» Task requirements
Type out the listing below exactly. Pictures stay out of it.

» Exercise materials
____
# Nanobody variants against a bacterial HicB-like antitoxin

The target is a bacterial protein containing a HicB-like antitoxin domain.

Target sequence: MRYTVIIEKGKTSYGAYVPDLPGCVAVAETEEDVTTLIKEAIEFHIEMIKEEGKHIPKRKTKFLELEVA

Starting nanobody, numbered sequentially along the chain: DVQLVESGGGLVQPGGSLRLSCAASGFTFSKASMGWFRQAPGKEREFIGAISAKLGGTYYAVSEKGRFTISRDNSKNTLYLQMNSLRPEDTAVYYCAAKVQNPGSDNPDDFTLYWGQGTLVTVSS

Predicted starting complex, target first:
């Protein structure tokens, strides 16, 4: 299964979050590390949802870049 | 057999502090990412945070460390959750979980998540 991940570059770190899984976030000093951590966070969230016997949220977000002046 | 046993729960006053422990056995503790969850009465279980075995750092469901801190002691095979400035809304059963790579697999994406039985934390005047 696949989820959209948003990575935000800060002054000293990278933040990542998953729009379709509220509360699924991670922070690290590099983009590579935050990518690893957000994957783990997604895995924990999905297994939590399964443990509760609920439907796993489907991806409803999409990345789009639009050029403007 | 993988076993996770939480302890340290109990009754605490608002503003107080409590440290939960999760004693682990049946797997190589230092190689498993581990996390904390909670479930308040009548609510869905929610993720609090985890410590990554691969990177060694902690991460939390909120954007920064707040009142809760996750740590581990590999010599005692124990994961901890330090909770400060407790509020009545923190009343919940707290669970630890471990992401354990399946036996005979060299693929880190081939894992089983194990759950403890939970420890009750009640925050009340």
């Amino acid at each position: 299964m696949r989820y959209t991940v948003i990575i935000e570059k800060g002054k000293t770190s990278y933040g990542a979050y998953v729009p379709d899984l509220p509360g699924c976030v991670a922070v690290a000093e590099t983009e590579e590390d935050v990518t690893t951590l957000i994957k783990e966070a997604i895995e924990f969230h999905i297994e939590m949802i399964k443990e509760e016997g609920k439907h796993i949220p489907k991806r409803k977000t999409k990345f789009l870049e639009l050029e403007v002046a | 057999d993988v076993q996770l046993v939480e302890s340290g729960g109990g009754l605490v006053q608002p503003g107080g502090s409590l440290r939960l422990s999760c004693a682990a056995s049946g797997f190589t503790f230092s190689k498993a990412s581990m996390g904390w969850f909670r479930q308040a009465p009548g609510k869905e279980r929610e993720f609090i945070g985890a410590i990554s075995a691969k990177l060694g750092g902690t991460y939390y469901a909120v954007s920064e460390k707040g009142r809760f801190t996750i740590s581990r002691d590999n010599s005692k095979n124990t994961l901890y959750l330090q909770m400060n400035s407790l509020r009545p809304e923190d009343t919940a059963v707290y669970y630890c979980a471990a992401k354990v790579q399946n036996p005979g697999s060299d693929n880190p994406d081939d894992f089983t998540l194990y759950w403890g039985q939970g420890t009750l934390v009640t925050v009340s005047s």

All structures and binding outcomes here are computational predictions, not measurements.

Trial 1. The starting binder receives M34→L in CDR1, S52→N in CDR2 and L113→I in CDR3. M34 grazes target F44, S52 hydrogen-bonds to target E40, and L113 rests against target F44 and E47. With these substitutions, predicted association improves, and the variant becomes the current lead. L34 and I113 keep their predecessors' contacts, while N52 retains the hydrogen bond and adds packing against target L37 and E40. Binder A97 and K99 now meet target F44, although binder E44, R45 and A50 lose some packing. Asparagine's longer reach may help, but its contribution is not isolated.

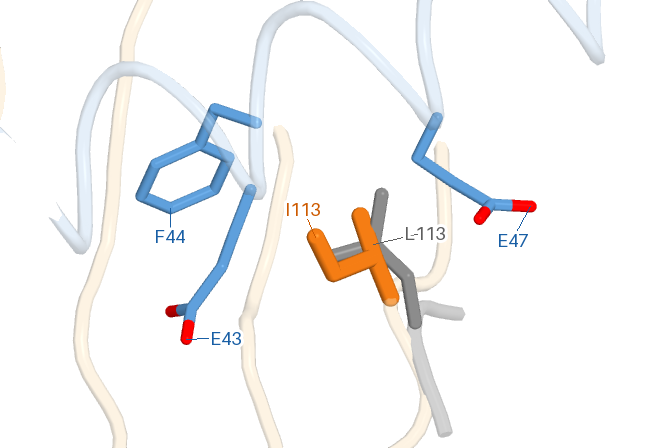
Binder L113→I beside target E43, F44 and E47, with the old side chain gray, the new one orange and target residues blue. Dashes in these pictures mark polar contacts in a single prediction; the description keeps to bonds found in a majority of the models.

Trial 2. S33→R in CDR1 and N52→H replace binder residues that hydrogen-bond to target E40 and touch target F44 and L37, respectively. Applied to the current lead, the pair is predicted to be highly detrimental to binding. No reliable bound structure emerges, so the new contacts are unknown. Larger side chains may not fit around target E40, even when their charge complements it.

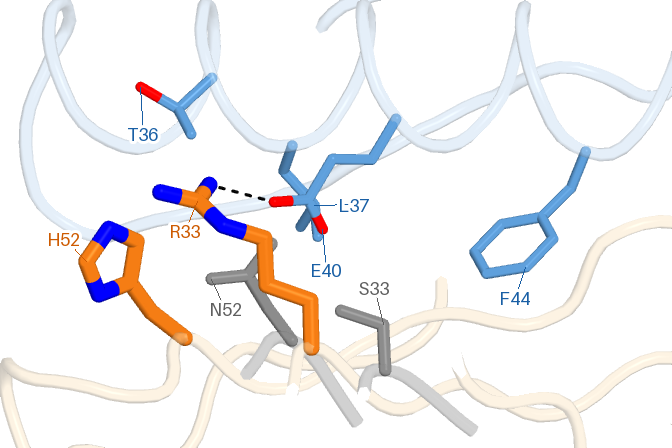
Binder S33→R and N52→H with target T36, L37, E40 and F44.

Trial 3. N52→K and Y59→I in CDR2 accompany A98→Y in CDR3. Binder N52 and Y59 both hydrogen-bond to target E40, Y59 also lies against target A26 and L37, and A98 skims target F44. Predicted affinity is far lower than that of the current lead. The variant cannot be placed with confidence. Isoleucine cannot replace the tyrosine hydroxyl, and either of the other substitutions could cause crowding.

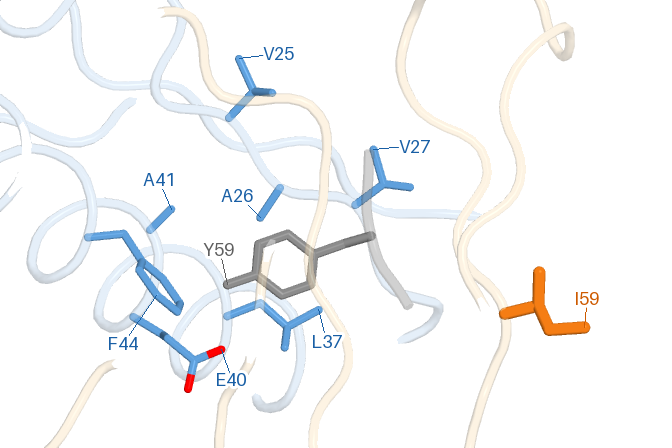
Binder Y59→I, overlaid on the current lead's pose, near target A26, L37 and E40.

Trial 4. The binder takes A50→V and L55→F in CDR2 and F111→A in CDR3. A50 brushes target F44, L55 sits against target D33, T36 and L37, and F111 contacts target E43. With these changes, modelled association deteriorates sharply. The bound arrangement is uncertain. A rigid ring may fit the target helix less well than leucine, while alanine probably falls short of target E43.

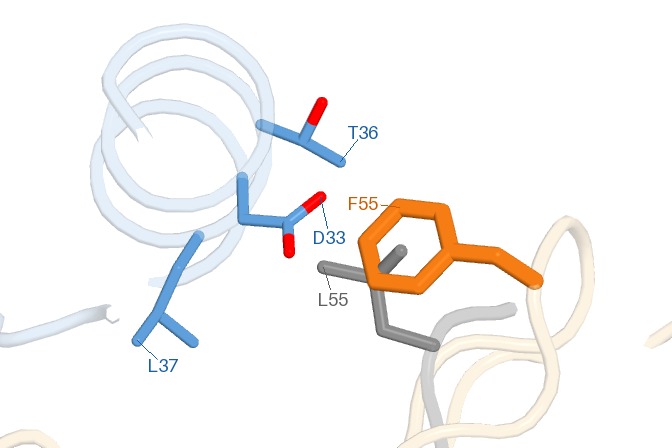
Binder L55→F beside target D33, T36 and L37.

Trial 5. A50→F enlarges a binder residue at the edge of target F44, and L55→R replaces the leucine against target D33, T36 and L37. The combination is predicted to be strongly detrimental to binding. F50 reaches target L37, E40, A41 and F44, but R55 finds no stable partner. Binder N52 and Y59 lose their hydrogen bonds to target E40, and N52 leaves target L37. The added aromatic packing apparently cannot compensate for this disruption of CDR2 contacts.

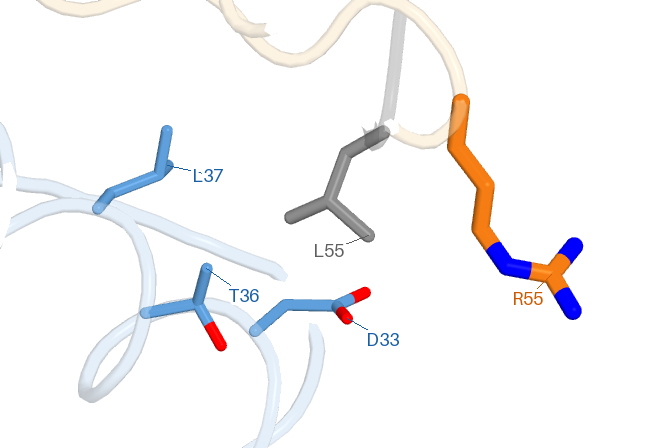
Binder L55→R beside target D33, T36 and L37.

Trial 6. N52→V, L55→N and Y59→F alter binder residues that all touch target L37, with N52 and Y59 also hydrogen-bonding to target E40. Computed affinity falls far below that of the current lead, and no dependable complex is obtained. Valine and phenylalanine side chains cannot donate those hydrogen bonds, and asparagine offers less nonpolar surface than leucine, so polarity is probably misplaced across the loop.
____
» Output
# Nanobody variants against a bacterial HicB-like antitoxin

The target is a bacterial protein containing a HicB-like antitoxin domain.

Target sequence: MRYTVIIEKGKTSYGAYVPDLPGCVAVAETEEDVTTLIKEAIEFHIEMIKEEGKHIPKRKTKFLELEVA

Starting nanobody, numbered sequentially along the chain: DVQLVESGGGLVQPGGSLRLSCAASGFTFSKASMGWFRQAPGKEREFIGAISAKLGGTYYAVSEKGRFTISRDNSKNTLYLQMNSLRPEDTAVYYCAAKVQNPGSDNPDDFTLYWGQGTLVTVSS

Predicted starting complex, target first:
């Protein structure tokens, strides 16, 4: 299964979050590390949802870049 | 057999502090990412945070460390959750979980998540 991940570059770190899984976030000093951590966070969230016997949220977000002046 | 046993729960006053422990056995503790969850009465279980075995750092469901801190002691095979400035809304059963790579697999994406039985934390005047 696949989820959209948003990575935000800060002054000293990278933040990542998953729009379709509220509360699924991670922070690290590099983009590579935050990518690893957000994957783990997604895995924990999905297994939590399964443990509760609920439907796993489907991806409803999409990345789009639009050029403007 | 993988076993996770939480302890340290109990009754605490608002503003107080409590440290939960999760004693682990049946797997190589230092190689498993581990996390904390909670479930308040009548609510869905929610993720609090985890410590990554691969990177060694902690991460939390909120954007920064707040009142809760996750740590581990590999010599005692124990994961901890330090909770400060407790509020009545923190009343919940707290669970630890471990992401354990399946036996005979060299693929880190081939894992089983194990759950403890939970420890009750009640925050009340």
């Amino acid at each position: 299964m696949r989820y959209t991940v948003i990575i935000e570059k800060g002054k000293t770190s990278y933040g990542a979050y998953v729009p379709d899984l509220p509360g699924c976030v991670a922070v690290a000093e590099t983009e590579e590390d935050v990518t690893t951590l957000i994957k783990e966070a997604i895995e924990f969230h999905i297994e939590m949802i399964k443990e509760e016997g609920k439907h796993i949220p489907k991806r409803k977000t999409k990345f789009l870049e639009l050029e403007v002046a | 057999d993988v076993q996770l046993v939480e302890s340290g729960g109990g009754l605490v006053q608002p503003g107080g502090s409590l440290r939960l422990s999760c004693a682990a056995s049946g797997f190589t503790f230092s190689k498993a990412s581990m996390g904390w969850f909670r479930q308040a009465p009548g609510k869905e279980r929610e993720f609090i945070g985890a410590i990554s075995a691969k990177l060694g750092g902690t991460y939390y469901a909120v954007s920064e460390k707040g009142r809760f801190t996750i740590s581990r002691d590999n010599s005692k095979n124990t994961l901890y959750l330090q909770m400060n400035s407790l509020r009545p809304e923190d009343t919940a059963v707290y669970y630890c979980a471990a992401k354990v790579q399946n036996p005979g697999s060299d693929n880190p994406d081939d894992f089983t998540l194990y759950w403890g039985q939970g420890t009750l934390v009640t925050v009340s005047s």

All structures and binding outcomes here are computational predictions, not measurements.

Trial 1. The starting binder receives M34→L in CDR1, S52→N in CDR2 and L113→I in CDR3. M34 grazes target F44, S52 hydrogen-bonds to target E40, and L113 rests against target F44 and E47. With these substitutions, predicted association improves, and the variant becomes the current lead. L34 and I113 keep their predecessors' contacts, while N52 retains the hydrogen bond and adds packing against target L37 and E40. Binder A97 and K99 now meet target F44, although binder E44, R45 and A50 lose some packing. Asparagine's longer reach may help, but its contribution is not isolated.

Binder L113→I beside target E43, F44 and E47, with the old side chain gray, the new one orange and target residues blue. Dashes in these pictures mark polar contacts in a single prediction; the description keeps to bonds found in a majority of the models.

Trial 2. S33→R in CDR1 and N52→H replace binder residues that hydrogen-bond to target E40 and touch target F44 and L37, respectively. Applied to the current lead, the pair is predicted to be highly detrimental to binding. No reliable bound structure emerges, so the new contacts are unknown. Larger side chains may not fit around target E40, even when their charge complements it.

Binder S33→R and N52→H with target T36, L37, E40 and F44.

Trial 3. N52→K and Y59→I in CDR2 accompany A98→Y in CDR3. Binder N52 and Y59 both hydrogen-bond to target E40, Y59 also lies against target A26 and L37, and A98 skims target F44. Predicted affinity is far lower than that of the current lead. The variant cannot be placed with confidence. Isoleucine cannot replace the tyrosine hydroxyl, and either of the other substitutions could cause crowding.

Binder Y59→I, overlaid on the current lead's pose, near target A26, L37 and E40.

Trial 4. The binder takes A50→V and L55→F in CDR2 and F111→A in CDR3. A50 brushes target F44, L55 sits against target D33, T36 and L37, and F111 contacts target E43. With these changes, modelled association deteriorates sharply. The bound arrangement is uncertain. A rigid ring may fit the target helix less well than leucine, while alanine probably falls short of target E43.

Binder L55→F beside target D33, T36 and L37.

Trial 5. A50→F enlarges a binder residue at the edge of target F44, and L55→R replaces the leucine against target D33, T36 and L37. The combination is predicted to be strongly detrimental to binding. F50 reaches target L37, E40, A41 and F44, but R55 finds no stable partner. Binder N52 and Y59 lose their hydrogen bonds to target E40, and N52 leaves target L37. The added aromatic packing apparently cannot compensate for this disruption of CDR2 contacts.

Binder L55→R beside target D33, T36 and L37.

Trial 6. N52→V, L55→N and Y59→F alter binder residues that all touch target L37, with N52 and Y59 also hydrogen-bonding to target E40. Computed affinity falls far below that of the current lead, and no dependable complex is obtained. Valine and phenylalanine side chains cannot donate those hydrogen bonds, and asparagine offers less nonpolar surface than leucine, so polarity is probably misplaced across the loop.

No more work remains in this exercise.